Further, the fixing location may be the entire peripheral edge of the liquid retainer, or it may be partially fixed, and the fixing method may be other than the fusion described in the embodiments or by using a suitable adhesive.

Further (=, an example of a material in which the backing and the liquid holding body are made of the same material, t
If there is a material with the same melting point, such as propylene, welding and fixation will be ensured.

As described above, by fixing the peripheral edge of the liquid holding body of the present invention to the backing 6 by welding or adhering, it is possible to improve workability and prevent internal short-circuit accidents during mass production.

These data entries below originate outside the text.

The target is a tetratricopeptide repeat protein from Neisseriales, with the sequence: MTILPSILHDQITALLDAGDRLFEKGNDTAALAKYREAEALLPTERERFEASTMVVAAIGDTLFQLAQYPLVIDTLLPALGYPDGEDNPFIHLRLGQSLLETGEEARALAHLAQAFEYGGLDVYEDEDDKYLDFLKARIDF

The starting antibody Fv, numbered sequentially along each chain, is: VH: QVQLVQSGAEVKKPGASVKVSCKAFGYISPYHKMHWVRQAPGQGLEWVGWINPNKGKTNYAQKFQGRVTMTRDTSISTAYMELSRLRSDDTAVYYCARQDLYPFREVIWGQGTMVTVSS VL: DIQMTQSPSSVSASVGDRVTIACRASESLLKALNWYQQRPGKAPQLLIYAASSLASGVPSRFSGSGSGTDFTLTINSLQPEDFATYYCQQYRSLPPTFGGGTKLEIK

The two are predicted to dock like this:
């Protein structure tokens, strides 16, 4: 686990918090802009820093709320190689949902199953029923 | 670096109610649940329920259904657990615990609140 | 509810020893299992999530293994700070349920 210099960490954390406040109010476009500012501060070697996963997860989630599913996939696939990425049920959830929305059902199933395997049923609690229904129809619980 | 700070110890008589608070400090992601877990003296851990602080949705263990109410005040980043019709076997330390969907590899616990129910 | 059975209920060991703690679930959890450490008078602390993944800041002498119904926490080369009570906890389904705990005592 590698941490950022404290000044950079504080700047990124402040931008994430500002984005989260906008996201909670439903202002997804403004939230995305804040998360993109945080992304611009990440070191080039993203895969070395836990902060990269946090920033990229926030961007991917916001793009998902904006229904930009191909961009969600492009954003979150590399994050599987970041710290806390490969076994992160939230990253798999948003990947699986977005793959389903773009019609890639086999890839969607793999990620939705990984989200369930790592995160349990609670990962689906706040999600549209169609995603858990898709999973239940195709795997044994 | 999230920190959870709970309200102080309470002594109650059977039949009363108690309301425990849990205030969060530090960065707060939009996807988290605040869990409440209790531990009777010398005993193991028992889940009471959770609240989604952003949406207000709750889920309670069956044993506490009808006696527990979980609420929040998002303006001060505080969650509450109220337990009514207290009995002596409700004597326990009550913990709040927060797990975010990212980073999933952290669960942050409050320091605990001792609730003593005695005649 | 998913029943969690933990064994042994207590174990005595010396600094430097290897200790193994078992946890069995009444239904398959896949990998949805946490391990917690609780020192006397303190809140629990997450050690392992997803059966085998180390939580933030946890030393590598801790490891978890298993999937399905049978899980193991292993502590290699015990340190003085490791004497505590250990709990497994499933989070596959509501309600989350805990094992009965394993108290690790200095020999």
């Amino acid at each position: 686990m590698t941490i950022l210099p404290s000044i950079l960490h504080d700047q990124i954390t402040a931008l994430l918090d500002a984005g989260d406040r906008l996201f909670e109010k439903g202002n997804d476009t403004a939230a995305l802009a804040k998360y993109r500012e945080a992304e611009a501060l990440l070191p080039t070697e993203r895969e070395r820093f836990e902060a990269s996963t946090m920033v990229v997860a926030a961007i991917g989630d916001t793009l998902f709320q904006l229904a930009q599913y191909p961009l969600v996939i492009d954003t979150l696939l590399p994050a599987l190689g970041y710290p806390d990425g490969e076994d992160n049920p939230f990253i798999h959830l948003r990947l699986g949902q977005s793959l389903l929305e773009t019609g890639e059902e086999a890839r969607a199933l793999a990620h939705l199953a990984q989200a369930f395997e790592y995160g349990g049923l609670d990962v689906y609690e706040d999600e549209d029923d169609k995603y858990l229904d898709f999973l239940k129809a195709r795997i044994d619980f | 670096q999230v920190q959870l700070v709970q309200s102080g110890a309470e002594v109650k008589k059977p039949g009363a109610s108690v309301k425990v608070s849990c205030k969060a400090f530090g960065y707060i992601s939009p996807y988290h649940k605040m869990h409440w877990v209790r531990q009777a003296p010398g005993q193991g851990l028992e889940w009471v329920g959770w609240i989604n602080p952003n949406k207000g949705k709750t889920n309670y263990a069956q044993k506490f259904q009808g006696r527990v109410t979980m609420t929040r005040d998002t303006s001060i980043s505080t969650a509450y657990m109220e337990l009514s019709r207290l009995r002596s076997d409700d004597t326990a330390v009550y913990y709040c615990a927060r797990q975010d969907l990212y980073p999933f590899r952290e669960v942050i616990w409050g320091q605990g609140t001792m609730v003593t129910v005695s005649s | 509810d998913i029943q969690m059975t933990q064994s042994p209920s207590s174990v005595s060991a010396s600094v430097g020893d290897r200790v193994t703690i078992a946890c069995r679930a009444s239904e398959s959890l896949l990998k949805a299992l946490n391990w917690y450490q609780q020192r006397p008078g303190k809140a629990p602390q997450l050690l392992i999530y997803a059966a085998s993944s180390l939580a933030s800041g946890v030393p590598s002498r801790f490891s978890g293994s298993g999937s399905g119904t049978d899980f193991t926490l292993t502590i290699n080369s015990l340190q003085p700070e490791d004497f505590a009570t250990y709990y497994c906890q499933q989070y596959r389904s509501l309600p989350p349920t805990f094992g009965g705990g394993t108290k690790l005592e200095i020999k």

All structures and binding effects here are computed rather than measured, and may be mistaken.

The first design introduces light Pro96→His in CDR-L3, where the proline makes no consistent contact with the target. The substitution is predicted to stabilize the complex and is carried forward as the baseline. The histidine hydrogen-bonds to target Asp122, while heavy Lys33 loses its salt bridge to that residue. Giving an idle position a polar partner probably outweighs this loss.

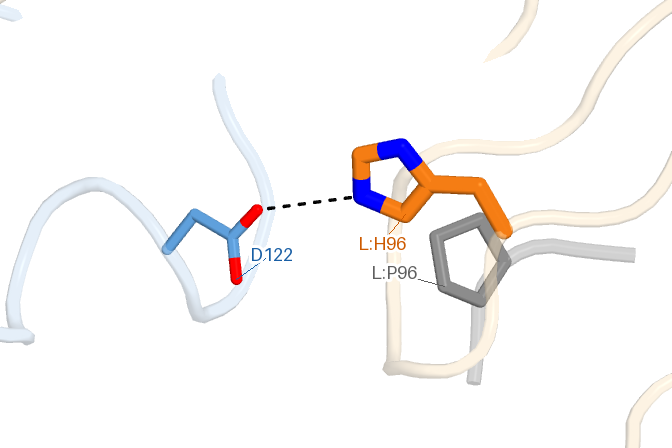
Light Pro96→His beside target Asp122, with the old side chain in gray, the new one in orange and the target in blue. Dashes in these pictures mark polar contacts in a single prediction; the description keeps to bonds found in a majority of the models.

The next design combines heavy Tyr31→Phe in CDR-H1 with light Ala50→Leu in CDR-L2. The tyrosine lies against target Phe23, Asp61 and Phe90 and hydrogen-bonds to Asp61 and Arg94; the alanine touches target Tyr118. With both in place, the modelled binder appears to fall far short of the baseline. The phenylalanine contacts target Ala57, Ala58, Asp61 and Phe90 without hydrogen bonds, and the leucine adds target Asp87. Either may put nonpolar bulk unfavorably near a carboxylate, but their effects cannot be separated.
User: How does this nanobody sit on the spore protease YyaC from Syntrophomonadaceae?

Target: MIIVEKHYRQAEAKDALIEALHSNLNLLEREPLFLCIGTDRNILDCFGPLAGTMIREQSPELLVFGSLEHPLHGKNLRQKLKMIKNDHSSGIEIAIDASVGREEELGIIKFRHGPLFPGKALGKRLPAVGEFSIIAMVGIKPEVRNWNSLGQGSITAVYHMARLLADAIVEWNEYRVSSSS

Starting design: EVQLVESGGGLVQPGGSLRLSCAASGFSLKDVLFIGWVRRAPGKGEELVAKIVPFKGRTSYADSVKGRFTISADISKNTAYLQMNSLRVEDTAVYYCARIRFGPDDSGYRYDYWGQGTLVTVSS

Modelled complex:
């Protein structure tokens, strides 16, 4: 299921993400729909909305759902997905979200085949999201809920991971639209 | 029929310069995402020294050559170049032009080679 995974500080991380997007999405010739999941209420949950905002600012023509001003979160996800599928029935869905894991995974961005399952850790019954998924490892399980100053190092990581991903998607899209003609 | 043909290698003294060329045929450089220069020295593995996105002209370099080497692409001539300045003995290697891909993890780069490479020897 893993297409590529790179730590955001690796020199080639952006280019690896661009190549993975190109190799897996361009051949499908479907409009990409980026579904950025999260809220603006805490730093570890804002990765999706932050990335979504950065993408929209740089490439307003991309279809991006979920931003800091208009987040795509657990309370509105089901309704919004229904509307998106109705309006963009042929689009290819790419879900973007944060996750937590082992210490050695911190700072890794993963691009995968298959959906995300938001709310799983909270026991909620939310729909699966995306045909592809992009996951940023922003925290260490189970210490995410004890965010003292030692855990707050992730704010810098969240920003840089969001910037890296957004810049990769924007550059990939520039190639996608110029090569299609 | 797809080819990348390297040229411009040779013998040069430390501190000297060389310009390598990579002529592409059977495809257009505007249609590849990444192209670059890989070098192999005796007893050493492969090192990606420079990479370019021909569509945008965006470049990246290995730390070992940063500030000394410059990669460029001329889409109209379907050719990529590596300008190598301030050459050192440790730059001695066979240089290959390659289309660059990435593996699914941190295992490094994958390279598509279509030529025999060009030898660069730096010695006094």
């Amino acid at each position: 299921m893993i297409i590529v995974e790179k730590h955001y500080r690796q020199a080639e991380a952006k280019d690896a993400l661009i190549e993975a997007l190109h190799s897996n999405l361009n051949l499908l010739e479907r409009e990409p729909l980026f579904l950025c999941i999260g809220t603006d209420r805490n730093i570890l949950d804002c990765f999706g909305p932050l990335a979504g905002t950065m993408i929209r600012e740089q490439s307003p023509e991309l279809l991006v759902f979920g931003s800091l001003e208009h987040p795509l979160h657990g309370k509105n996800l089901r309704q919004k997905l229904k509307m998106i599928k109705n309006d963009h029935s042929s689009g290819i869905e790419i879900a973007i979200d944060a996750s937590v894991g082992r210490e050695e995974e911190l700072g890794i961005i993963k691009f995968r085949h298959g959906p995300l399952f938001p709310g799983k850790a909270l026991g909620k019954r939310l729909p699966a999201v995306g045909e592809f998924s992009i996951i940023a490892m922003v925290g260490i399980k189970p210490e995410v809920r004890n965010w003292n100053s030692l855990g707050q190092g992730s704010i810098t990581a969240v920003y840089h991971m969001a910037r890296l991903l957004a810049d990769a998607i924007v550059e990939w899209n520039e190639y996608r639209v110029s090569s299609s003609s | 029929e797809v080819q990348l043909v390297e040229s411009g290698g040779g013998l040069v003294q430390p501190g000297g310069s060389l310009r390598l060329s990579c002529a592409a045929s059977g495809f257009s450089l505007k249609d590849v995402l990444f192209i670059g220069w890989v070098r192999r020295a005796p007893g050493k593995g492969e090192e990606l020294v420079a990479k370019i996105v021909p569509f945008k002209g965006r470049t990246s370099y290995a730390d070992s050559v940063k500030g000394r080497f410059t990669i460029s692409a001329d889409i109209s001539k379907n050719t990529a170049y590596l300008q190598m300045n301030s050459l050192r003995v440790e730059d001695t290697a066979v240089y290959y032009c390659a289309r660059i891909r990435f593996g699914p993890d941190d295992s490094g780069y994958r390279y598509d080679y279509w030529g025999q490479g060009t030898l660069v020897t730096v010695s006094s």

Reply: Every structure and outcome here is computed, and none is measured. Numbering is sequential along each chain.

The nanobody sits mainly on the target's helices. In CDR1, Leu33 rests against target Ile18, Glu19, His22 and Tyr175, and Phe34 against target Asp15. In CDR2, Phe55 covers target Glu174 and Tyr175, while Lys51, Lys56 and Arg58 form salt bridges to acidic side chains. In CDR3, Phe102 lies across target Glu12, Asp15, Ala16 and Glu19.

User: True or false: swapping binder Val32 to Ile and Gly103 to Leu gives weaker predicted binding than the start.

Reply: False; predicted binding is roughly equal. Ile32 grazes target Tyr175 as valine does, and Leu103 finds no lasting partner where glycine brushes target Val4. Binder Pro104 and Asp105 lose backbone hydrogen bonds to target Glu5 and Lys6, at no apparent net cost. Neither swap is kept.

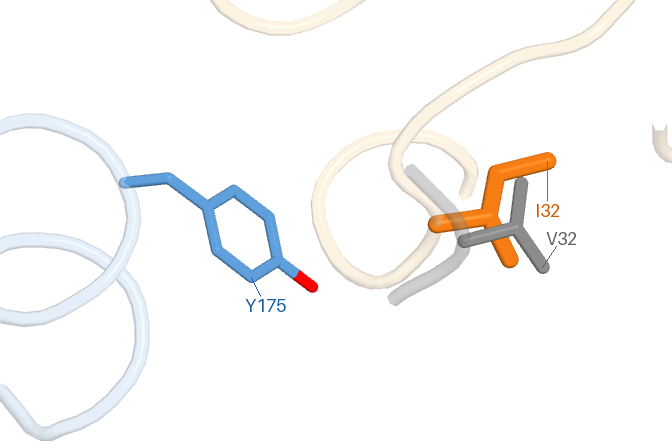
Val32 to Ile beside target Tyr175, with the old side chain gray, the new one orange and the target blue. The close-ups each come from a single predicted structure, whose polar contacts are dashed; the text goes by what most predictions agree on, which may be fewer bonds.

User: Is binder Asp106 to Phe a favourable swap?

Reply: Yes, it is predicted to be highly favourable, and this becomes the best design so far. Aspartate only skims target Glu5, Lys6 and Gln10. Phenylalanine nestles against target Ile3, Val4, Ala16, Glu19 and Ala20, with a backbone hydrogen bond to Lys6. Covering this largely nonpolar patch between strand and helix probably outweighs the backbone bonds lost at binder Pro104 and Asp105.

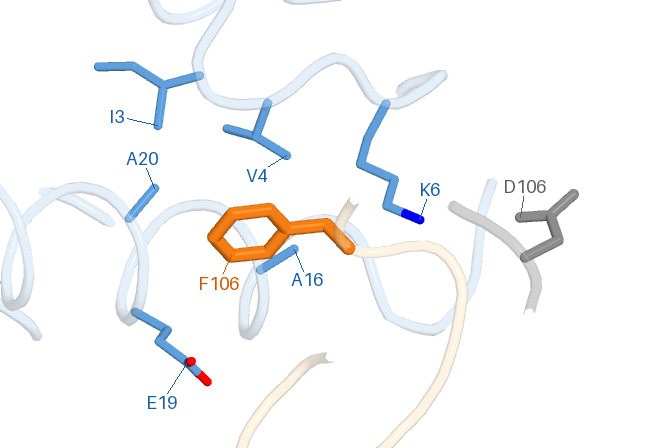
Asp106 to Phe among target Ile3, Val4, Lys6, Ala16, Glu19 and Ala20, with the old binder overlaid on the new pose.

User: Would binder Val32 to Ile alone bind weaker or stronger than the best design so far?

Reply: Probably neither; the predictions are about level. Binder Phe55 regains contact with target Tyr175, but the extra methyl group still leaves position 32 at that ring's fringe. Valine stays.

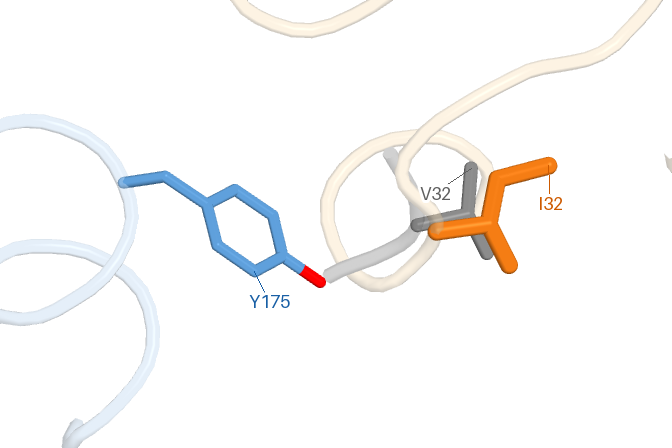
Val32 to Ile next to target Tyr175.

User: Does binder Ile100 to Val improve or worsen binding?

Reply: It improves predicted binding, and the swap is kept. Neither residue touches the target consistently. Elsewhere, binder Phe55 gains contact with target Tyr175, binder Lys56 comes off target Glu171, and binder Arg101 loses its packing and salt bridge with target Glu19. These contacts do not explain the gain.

[Brief explanation of the drawing]

FIG. 1 is a cross-sectional view of an organic solvent battery according to an embodiment of the present invention.
FIG. 2 is a diagram showing another embodiment in which a liquid retainer is fixed to the bottom of the backing. 1...Positive electrode 2...Battery container 5...Backing 6...Liquid holder 5-a...Rising portion 5-b...Bottom Name of patent applicant Representative of Toshiba Battery Corporation Takashi Hayao

Claims (2)

[Claims] (1) In a molding method in which a liquid holder impregnated and held with an electrolytic solution using an organic solvent, a positive electrode, and a negative electrode made of a light metal are sealed with a battery melter and a sealing plate via a backing, A method for manufacturing an organic solvent battery, characterized in that a peripheral portion of the liquid holding body is fixed to a backing by fusion, adhesion, or the like. (2) The method for manufacturing an organic solvent battery according to claim 1, wherein the liquid holder is made of polypropylene and the backing is made of polypropylene.